Samantha Jane McMahon (born 11 December 1967) is a former Australian politician who was a Senator for the Northern Territory between the 2019 federal election and the 2022 federal election. McMahon is a member of the Liberal Democratic Party (LDP), having joined the party in April 2022, several months after resigning from the Country Liberal Party (CLP). While she was a CLP member, she sat in the Nationals party room in federal parliament. She was a veterinarian in Katherine before entering politics.

==Early life==
McMahon was born in Sydney on 11 December 1967. She grew up on a farm in Nanango, Queensland. She completed a Bachelor of Veterinary Science at the University of Queensland.

==Career==
McMahon accepted a position in the Northern Territory after her graduation. She has owned and operated veterinary practices in Katherine, Howard Springs, Nhulunbuy, Tennant Creek, and Alice Springs. She was a national director of the Australian Veterinary Association for five years and president of the Northern Territory division for two years. She became a Fellow of the Australian Institute of Company Directors in 2003. She won the Centenary Medal for business leadership in 2001, was awarded the Australian Veterinary Association Meritorious Service Award in 2014, and was awarded the NT Telstra small business award in 2017.

==Politics==
In March 2019, McMahon won preselection to replace Nigel Scullion as the Country Liberal Party's lead Senate candidate at the 2019 federal election. She was elected to a term beginning on 18 May 2019, and chose to sit with the National Party in federal parliament, following her predecessor. In May 2021 she was appointed chair of the Joint Standing Committee on the National Capital and External Territories.

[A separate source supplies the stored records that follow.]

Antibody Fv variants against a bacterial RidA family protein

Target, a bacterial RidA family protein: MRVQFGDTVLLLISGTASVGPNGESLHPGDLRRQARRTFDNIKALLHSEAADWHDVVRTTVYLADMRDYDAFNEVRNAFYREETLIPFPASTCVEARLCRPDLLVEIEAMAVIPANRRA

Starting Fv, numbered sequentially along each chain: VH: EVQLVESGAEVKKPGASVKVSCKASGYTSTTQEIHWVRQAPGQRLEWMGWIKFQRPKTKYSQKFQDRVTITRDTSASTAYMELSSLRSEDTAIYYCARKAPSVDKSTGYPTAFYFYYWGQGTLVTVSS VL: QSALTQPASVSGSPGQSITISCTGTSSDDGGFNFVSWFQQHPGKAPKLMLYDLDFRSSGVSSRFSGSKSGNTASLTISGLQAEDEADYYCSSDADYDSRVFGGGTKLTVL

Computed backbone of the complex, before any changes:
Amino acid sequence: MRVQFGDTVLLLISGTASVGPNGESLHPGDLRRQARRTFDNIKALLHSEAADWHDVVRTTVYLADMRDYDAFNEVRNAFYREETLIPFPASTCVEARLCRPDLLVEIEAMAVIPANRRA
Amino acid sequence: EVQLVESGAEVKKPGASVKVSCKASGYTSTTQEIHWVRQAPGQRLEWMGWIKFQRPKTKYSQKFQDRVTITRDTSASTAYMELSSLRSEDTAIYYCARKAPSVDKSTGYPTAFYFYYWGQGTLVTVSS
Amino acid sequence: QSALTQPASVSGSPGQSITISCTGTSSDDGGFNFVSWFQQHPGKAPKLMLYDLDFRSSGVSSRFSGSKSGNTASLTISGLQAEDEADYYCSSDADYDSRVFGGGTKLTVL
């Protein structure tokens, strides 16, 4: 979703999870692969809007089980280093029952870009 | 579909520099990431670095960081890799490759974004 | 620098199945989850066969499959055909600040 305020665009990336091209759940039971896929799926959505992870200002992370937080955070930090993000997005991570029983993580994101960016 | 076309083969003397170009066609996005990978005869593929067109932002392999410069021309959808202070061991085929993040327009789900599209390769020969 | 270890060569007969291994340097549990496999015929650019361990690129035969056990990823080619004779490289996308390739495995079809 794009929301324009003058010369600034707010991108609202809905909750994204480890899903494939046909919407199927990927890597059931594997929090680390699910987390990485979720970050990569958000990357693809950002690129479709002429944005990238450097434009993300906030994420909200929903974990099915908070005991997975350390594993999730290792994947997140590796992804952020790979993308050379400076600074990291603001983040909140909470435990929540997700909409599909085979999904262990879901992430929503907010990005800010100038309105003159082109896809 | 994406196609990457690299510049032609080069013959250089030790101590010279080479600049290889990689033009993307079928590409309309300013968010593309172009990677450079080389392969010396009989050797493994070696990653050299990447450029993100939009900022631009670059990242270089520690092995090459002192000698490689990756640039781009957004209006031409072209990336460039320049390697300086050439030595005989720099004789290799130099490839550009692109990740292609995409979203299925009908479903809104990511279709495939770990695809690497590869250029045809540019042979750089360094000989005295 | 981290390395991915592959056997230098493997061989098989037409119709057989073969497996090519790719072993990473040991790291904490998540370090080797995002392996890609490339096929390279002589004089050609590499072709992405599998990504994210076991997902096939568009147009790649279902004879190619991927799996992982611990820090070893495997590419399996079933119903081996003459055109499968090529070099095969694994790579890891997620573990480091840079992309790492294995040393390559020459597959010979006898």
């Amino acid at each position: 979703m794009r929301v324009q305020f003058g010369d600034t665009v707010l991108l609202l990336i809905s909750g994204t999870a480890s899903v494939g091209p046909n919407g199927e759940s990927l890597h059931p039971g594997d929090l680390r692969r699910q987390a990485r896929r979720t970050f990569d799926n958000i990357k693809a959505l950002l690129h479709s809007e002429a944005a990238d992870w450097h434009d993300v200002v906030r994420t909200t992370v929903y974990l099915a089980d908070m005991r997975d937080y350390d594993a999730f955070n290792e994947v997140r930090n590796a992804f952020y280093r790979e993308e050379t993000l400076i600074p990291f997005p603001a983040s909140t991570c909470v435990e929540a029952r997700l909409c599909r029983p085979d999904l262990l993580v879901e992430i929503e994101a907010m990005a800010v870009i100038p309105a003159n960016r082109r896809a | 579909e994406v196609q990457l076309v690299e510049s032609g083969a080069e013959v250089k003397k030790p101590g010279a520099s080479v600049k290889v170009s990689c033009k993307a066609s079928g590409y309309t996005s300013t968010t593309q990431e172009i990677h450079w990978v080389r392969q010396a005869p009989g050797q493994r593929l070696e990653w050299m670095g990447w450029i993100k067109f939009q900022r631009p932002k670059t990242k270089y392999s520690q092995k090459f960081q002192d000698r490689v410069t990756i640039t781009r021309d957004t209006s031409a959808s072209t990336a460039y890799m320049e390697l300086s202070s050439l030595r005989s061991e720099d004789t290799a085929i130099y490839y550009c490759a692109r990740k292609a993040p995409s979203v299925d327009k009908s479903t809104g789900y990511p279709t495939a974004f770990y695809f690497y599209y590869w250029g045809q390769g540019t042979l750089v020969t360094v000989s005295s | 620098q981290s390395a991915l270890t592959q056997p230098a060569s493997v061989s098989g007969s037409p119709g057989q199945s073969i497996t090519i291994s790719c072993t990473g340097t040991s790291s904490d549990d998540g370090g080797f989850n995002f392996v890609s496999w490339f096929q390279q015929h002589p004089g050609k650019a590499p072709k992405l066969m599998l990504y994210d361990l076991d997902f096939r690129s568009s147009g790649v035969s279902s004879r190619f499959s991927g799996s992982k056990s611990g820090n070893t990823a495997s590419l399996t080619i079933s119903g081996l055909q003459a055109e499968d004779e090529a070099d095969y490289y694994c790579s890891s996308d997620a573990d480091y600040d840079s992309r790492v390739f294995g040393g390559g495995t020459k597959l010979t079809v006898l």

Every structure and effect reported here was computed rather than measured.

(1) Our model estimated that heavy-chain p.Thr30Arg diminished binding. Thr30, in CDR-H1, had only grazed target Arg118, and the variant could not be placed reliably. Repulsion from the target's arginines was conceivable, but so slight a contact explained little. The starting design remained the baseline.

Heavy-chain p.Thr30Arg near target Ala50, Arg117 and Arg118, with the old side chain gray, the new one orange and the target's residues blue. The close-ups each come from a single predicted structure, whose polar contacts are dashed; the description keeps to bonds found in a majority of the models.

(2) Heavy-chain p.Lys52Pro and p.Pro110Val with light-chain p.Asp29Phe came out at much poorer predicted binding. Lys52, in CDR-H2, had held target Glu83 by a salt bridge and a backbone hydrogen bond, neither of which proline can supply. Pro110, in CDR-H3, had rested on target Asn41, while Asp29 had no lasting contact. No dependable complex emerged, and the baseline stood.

In June 2021, McMahon was defeated for CLP preselection at the 2022 federal election by Jacinta Price. In the week leading up to the ballot, Nine Publishing reported that at least ten senators believed she had been visibly drunk while in the Senate chamber on 23 June. A spokesman stated that she was feeling "unwell" and that the allegations were part of a smear campaign to discredit her in the lead-up to the preselection.

In December 2021 it was alleged that following a 'boozey' Christmas party McMahon was escorted from the premises to a waiting taxi, at which point McMahon physically assaulted Nationals federal director and event organiser Jonathan Hawkes.

In January 2022, McMahon resigned from the Country Liberal Party and moved to the crossbench to sit as an independent. She later explained in March 2022 that she resigned due to alleged abuse by former staffer Jason Riley. On 8 April 2022, McMahon announced she had joined the Liberal Democrats, and would run on the party's Northern Territory Senate ticket at the May federal election. The Liberal Democrats won approximately 9% of the vote in the Northern Territory Senate race, not enough for McMahon to retain her seat in the chamber.

===Positions===
In January 2020, during the 2019–20 Australian bushfire season, McMahon tweeted that the Australian Greens' "ridiculous agenda" of opposing logging had "le [sic] to these horrible fires". A Guardian Australia article published in the same month identified her as one of the "climate doubters" within the Coalition. In March 2020, McMahon argued that a nuclear power plant should be built in northern Australia to lower emissions and improve the country's economy.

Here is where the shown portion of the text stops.